Pathophysiology
Bipolar disorder is a term that is mainly used to describe the set of mood swings which change abnormally and over time from very high moods to extremely low moods. The high moods are usually described as the manic cases while the low moods are typically referred to as depression. The pathophysiology of BD is associated with a combination of factors all which have a significant impact on its manifestation. At a basic level, the genetic and biologic abnormalities are regarded as significant influences in the manifestation of BD while the imbalances in the brain chemicals that are naturally occurring and commonly referred to as neurotransmitters have the more detailed influence on the manifestation of BD (Sanacora & Banasr, 2013).

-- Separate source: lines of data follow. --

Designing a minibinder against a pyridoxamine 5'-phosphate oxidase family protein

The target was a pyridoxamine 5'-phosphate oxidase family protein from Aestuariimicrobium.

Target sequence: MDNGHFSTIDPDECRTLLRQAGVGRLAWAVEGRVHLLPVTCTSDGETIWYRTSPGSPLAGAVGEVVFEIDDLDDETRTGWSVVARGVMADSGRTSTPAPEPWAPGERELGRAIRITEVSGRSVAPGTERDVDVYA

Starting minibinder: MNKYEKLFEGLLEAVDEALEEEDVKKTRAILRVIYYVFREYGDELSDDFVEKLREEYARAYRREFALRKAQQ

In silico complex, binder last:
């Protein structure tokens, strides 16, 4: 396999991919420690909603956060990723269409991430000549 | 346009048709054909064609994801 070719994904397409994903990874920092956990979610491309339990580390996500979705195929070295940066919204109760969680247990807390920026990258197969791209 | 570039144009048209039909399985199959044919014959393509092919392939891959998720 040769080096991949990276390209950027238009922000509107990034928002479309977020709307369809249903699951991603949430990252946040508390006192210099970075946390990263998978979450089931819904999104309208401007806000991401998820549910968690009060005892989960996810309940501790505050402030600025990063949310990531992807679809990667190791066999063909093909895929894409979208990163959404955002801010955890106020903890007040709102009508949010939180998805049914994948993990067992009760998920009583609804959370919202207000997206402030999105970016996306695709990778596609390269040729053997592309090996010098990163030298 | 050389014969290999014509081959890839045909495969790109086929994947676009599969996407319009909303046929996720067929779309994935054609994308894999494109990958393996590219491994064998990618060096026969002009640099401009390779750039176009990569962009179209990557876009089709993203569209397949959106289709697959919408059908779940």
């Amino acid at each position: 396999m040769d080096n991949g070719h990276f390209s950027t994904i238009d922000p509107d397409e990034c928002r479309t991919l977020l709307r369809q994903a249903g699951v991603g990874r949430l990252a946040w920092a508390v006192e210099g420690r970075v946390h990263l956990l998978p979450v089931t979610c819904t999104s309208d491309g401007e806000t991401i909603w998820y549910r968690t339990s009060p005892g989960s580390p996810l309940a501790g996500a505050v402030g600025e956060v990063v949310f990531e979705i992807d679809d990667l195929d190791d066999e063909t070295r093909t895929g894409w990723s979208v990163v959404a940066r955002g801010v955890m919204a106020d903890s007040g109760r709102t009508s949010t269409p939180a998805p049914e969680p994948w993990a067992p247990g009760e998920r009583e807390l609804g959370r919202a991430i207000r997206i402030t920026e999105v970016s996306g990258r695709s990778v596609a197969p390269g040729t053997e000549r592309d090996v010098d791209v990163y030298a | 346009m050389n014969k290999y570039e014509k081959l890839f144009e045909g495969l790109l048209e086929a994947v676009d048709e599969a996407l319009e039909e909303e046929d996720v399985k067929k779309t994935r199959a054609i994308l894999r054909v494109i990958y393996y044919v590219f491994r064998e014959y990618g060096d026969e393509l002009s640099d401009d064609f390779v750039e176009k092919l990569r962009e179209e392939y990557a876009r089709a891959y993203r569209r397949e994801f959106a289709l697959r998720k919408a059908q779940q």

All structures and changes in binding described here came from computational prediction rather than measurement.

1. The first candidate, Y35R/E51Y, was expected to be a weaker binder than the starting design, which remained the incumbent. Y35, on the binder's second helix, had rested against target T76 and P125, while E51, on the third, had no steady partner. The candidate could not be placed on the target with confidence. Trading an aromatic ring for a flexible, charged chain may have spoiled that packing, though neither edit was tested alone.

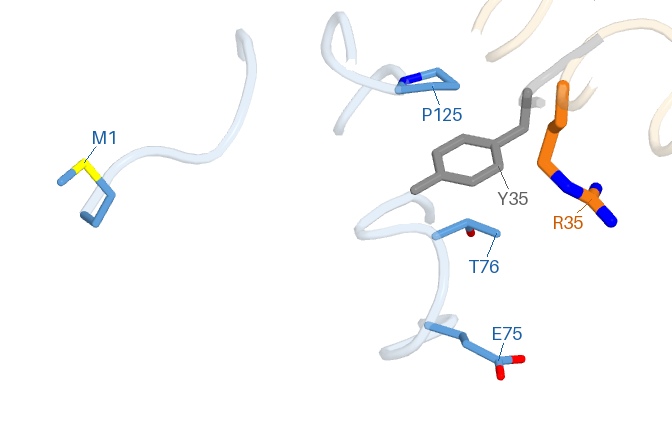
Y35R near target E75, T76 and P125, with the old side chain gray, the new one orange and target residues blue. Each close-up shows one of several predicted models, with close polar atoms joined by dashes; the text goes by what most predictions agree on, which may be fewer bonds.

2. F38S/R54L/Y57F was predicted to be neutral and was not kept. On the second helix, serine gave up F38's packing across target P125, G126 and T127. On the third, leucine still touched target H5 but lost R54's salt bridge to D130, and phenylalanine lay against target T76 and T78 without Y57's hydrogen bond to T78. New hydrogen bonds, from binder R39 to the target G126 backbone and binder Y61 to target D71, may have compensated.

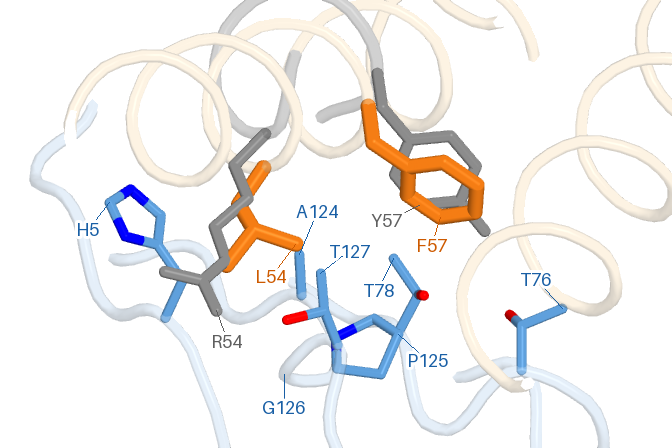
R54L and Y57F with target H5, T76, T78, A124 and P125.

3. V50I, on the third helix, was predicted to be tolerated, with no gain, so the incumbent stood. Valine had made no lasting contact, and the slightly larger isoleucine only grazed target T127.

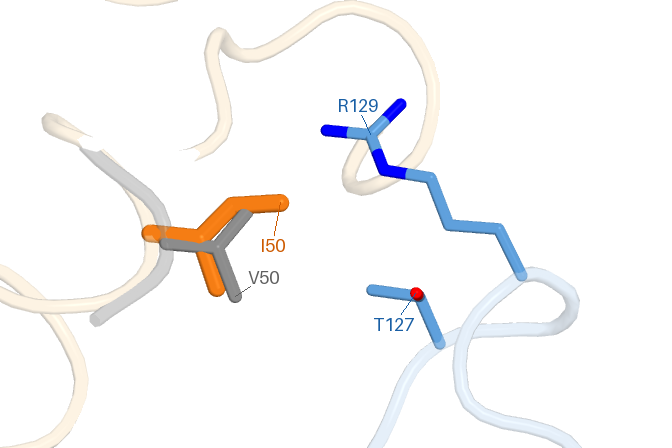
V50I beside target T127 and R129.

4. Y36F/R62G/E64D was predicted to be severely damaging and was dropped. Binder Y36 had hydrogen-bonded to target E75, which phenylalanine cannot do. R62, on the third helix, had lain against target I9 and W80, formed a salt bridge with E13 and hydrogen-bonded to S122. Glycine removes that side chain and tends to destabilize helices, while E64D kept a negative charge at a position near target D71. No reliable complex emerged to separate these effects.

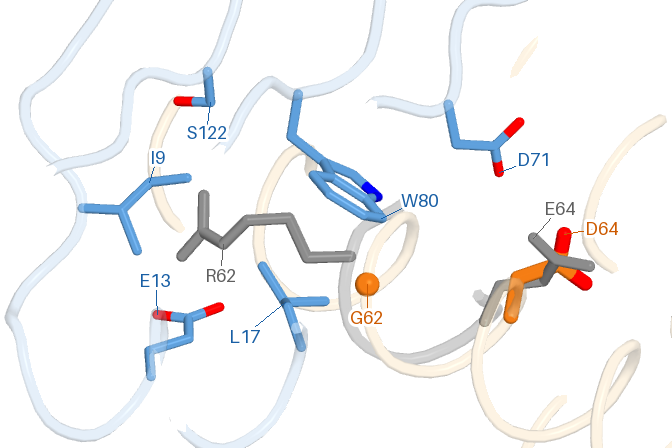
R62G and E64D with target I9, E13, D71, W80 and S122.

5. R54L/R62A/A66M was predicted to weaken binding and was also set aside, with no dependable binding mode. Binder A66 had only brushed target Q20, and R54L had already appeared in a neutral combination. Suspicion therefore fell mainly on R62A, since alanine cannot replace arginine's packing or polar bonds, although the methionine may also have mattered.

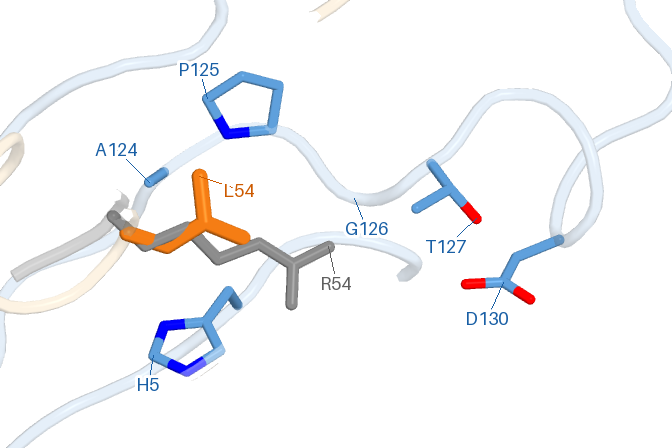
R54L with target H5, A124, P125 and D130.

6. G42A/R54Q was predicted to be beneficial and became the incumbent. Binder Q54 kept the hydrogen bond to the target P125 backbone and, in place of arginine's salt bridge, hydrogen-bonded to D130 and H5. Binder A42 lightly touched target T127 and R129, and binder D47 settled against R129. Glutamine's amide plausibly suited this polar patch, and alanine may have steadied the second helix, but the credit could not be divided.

Normally, the biogenic amine neurotransmitters are distributed within the limbic system which actually controls and regulates appetite, sleep, arousal, endocrine functioning, sexual functioning as well as emotional states. The manifestation of BD is characterized by the disruption of the behaviors, neuroendocrine functioning, circadian rhythms, neurophysiology of sleep patterns as well as the biochemical regulation of the brain (Sanacora & Banasr, 2013). These occurrences are then mediated by the network of neurotransmitter pathways that are highly interconnected with the primary monoamine transmitter that are usually placed to medicate the very complex behavioral effects. A disruption of the action and chemistry of these monoamine neurotransmitters then has the primary role on the development and the manifestation of the primary symptoms of BD (Sanacora & Banasr, 2013).
Etiology
There are three major factors that are associated with the development of BD. On one hand is the biological difference; a majority of those people who have been diagnosed with BD tend to have significant physical changes in their brain and the impact of these changes at a physical level are assumed as part of the complex mechanism that lead to BD. This is then further augmented by a prevailing imbalance of the chemicals within the brain or more so the disruption of the status of the neurotransmitters which are the main regulators of the action of the brain and the control of the voluntary and involuntary body mechanisms (Sanacora & Banasr, 2013). Thirdly the impact of the inherited traits is also regarded as part of the complex issues that cause BD with a particular reference to the action of genes. The genetic correlation between people with BD indicates that first-degree relatives are highly likely to acquire or develop BD which indicates that the role of genes in BD is prevalent (Sanacora & Banasr, 2013).
Epidemiology
The prevalence of BD within the United States is approximately between 3.7% and 3.9% across the general population which includes all subsyndromal cases that are reported at the clinical level. Apparently, these subsyndromal forms are regarded as the first instances that usually indicate the early manifestation of BD and could thus be recorded as markers for BD. The prevalence of BD in patients who have been diagnosed with depression especially within primary care is higher than in the general population at between 21% and 26% while in the psychiatric settings the cases of BD are more prevalent at a rate of 31 to 48% (Sanacora & Banasr, 2013). The rates and prevalence of BD has been noted as increasing over time; between the 1970s and 1999, the prevalence was rated at between 0.4% and 1.6% at a global level but this has risen to between 5% and 7% in the period following the year 2000 (Sanacora & Banasr, 2013). There are minimal correlations between gender and the manifestation of BD but age has a significant influence on the manifestation of BD with the age between 15 and 19 years being regarded as when most cases of BD commence. For people who have had recurrent depression in their early days, they are at a higher risk of acquiring BD in the later stages of their life usually at the ages of 50 and above (Sanacora & Banasr, 2013).
Treatment:
In a majority of cases, BD is treated to help manage and stabilize the moods and ensure that these moods do not achieve extremity. The purpose is to ensure relaxation and minimize the hyperactive behaviors. The commonly used medications include the antipsychotics, the Mood stabilizers, the antidepressants and even at times the anti-anxiety medication. They all help in mood stabilization, enhancement of sleep and the maintenance of viable self-efficacy (Sanacora & Banasr, 2013). Patient education usually majors on the aspects of family and patient support and enabling them to see the condition and one that is manageable. The purpose is to eliminate the feelings of guilt as well as promote adherence to medication and the care plan. The care team has to focus on helping the patient and the family recognizes the role of stressors and how to work with them. Further, with the cases of relapse being prevalent, the education has to focus on informing the patient about their role on prevention of such relapses within this context.
References
Sanacora, G., & Banasr, M. (2013). From pathophysiology to novel antidepressant drugs: glial contributions to the pathology and treatment of mood disorders. Biological psychiatry, 73(12), 1172-1179.